◆ **RECORDS FOR THIS TASK**:
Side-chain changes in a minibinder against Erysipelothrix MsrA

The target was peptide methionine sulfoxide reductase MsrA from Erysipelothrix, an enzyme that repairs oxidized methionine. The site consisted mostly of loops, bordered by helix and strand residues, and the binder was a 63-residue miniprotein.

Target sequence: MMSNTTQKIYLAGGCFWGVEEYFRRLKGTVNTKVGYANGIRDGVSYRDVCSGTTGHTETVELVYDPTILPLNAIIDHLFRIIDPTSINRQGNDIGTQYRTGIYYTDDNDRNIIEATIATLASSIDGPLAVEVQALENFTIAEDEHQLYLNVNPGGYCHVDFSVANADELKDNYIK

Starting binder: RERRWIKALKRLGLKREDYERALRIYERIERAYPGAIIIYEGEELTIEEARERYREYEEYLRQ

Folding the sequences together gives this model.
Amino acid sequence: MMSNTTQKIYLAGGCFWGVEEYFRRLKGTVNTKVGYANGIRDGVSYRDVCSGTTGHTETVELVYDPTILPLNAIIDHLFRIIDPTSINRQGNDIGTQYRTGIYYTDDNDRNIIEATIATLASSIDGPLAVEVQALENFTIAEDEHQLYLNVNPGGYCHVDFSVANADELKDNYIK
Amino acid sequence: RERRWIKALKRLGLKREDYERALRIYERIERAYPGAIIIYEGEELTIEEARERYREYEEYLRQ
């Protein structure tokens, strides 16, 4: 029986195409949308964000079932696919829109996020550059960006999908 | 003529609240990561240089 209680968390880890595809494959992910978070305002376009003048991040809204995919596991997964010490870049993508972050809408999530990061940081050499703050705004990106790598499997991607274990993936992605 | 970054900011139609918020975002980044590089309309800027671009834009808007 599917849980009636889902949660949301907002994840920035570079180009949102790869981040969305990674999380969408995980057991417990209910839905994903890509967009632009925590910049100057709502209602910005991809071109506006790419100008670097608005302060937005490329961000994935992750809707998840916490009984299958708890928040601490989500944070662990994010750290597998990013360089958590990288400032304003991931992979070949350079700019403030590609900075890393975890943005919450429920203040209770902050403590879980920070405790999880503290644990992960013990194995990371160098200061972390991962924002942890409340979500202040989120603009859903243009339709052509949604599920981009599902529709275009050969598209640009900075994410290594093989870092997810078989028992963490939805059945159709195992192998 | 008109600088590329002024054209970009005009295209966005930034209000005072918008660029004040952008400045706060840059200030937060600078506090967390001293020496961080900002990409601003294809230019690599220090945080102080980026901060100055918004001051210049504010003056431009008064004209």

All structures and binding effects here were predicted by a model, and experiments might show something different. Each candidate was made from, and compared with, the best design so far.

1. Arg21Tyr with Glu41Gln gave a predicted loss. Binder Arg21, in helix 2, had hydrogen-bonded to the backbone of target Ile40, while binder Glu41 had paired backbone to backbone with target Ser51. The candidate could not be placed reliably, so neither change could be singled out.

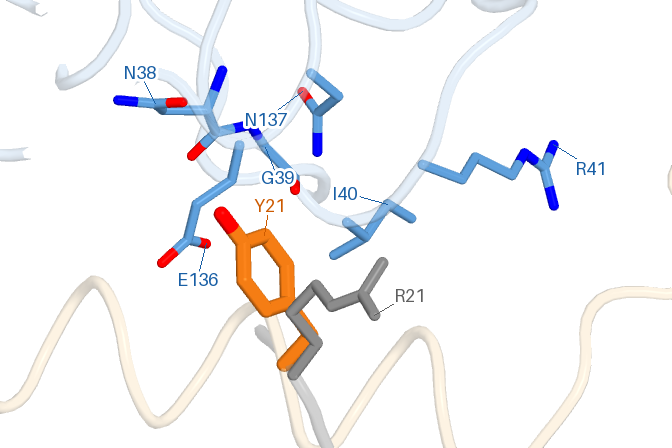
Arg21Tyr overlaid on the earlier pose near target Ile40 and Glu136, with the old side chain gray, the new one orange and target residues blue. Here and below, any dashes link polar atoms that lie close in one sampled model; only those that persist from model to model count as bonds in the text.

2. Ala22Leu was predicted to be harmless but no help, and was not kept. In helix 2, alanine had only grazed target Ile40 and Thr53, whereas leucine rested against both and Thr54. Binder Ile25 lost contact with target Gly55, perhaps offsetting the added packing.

◆ **EXERCISE BRIEF**:
Would it be possible to copy the material exactly, excluding the images?

◆ **SOLVED PROBLEM**:
Side-chain changes in a minibinder against Erysipelothrix MsrA

The target was peptide methionine sulfoxide reductase MsrA from Erysipelothrix, an enzyme that repairs oxidized methionine. The site consisted mostly of loops, bordered by helix and strand residues, and the binder was a 63-residue miniprotein.

Target sequence: MMSNTTQKIYLAGGCFWGVEEYFRRLKGTVNTKVGYANGIRDGVSYRDVCSGTTGHTETVELVYDPTILPLNAIIDHLFRIIDPTSINRQGNDIGTQYRTGIYYTDDNDRNIIEATIATLASSIDGPLAVEVQALENFTIAEDEHQLYLNVNPGGYCHVDFSVANADELKDNYIK

Starting binder: RERRWIKALKRLGLKREDYERALRIYERIERAYPGAIIIYEGEELTIEEARERYREYEEYLRQ

Folding the sequences together gives this model.
Amino acid sequence: MMSNTTQKIYLAGGCFWGVEEYFRRLKGTVNTKVGYANGIRDGVSYRDVCSGTTGHTETVELVYDPTILPLNAIIDHLFRIIDPTSINRQGNDIGTQYRTGIYYTDDNDRNIIEATIATLASSIDGPLAVEVQALENFTIAEDEHQLYLNVNPGGYCHVDFSVANADELKDNYIK
Amino acid sequence: RERRWIKALKRLGLKREDYERALRIYERIERAYPGAIIIYEGEELTIEEARERYREYEEYLRQ
């Protein structure tokens, strides 16, 4: 029986195409949308964000079932696919829109996020550059960006999908 | 003529609240990561240089 209680968390880890595809494959992910978070305002376009003048991040809204995919596991997964010490870049993508972050809408999530990061940081050499703050705004990106790598499997991607274990993936992605 | 970054900011139609918020975002980044590089309309800027671009834009808007 599917849980009636889902949660949301907002994840920035570079180009949102790869981040969305990674999380969408995980057991417990209910839905994903890509967009632009925590910049100057709502209602910005991809071109506006790419100008670097608005302060937005490329961000994935992750809707998840916490009984299958708890928040601490989500944070662990994010750290597998990013360089958590990288400032304003991931992979070949350079700019403030590609900075890393975890943005919450429920203040209770902050403590879980920070405790999880503290644990992960013990194995990371160098200061972390991962924002942890409340979500202040989120603009859903243009339709052509949604599920981009599902529709275009050969598209640009900075994410290594093989870092997810078989028992963490939805059945159709195992192998 | 008109600088590329002024054209970009005009295209966005930034209000005072918008660029004040952008400045706060840059200030937060600078506090967390001293020496961080900002990409601003294809230019690599220090945080102080980026901060100055918004001051210049504010003056431009008064004209």

All structures and binding effects here were predicted by a model, and experiments might show something different. Each candidate was made from, and compared with, the best design so far.

1. Arg21Tyr with Glu41Gln gave a predicted loss. Binder Arg21, in helix 2, had hydrogen-bonded to the backbone of target Ile40, while binder Glu41 had paired backbone to backbone with target Ser51. The candidate could not be placed reliably, so neither change could be singled out.

Arg21Tyr overlaid on the earlier pose near target Ile40 and Glu136, with the old side chain gray, the new one orange and target residues blue. Here and below, any dashes link polar atoms that lie close in one sampled model; only those that persist from model to model count as bonds in the text.

2. Ala22Leu was predicted to be harmless but no help, and was not kept. In helix 2, alanine had only grazed target Ile40 and Thr53, whereas leucine rested against both and Thr54. Binder Ile25 lost contact with target Gly55, perhaps offsetting the added packing.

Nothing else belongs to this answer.